Records supplied –
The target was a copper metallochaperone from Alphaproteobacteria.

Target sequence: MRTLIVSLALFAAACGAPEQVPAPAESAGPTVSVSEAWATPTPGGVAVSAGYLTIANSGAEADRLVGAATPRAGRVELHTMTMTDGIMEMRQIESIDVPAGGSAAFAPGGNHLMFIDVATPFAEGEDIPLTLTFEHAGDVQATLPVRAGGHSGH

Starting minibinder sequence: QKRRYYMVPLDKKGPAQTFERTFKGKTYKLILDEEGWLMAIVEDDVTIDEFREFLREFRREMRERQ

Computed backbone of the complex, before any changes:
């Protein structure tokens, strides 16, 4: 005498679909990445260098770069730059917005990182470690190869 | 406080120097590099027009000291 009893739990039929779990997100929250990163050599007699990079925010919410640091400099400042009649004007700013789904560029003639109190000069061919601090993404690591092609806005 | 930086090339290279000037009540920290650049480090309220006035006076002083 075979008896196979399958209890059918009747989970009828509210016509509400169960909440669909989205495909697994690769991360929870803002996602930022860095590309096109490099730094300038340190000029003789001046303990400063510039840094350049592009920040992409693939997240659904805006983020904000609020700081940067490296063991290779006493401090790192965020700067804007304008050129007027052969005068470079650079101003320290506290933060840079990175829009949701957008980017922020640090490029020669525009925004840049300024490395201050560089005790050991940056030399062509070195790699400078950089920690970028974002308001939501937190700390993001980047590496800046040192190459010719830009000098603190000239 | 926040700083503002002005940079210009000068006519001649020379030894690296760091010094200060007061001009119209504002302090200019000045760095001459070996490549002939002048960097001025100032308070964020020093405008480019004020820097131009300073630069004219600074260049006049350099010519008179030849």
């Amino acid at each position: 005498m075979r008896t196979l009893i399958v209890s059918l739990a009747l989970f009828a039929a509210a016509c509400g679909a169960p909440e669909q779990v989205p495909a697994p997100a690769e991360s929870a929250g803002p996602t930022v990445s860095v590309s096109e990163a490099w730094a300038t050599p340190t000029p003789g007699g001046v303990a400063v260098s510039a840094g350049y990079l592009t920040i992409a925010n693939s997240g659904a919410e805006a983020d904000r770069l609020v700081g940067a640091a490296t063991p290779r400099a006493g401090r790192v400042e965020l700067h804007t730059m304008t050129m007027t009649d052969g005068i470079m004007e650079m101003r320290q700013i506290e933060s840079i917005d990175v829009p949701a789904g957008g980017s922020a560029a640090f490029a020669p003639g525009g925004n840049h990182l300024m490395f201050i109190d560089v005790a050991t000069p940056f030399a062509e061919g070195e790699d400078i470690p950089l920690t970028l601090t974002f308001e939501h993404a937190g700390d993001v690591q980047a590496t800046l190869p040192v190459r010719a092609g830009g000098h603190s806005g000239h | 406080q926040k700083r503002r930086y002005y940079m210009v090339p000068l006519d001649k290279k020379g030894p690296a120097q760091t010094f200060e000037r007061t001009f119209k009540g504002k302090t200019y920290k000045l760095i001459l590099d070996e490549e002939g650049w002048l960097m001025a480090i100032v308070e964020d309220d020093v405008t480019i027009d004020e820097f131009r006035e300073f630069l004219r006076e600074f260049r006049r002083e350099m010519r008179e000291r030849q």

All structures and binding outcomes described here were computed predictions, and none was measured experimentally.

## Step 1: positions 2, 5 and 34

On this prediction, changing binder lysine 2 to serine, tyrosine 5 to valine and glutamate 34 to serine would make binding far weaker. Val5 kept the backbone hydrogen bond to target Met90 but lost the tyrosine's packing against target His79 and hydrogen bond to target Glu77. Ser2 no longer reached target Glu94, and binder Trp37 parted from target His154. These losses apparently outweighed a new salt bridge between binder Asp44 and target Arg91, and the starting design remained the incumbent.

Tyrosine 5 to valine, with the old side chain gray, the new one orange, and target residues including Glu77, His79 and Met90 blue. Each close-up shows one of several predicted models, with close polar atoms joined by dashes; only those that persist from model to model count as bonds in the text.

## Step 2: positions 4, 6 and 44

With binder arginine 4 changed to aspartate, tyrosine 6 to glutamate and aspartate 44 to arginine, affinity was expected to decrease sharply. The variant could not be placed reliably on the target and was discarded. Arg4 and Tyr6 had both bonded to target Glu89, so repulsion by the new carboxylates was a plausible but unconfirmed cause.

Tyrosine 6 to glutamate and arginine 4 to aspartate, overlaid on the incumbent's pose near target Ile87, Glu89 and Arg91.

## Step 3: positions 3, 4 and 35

What is being asked – Repeat only the lines above, from the first line of the entries through the line that contains "Computed backbone of", including both ends.

Answer for this exercise –
The target was a copper metallochaperone from Alphaproteobacteria.

Target sequence: MRTLIVSLALFAAACGAPEQVPAPAESAGPTVSVSEAWATPTPGGVAVSAGYLTIANSGAEADRLVGAATPRAGRVELHTMTMTDGIMEMRQIESIDVPAGGSAAFAPGGNHLMFIDVATPFAEGEDIPLTLTFEHAGDVQATLPVRAGGHSGH

Starting minibinder sequence: QKRRYYMVPLDKKGPAQTFERTFKGKTYKLILDEEGWLMAIVEDDVTIDEFREFLREFRREMRERQ

Computed backbone of the complex, before any changes:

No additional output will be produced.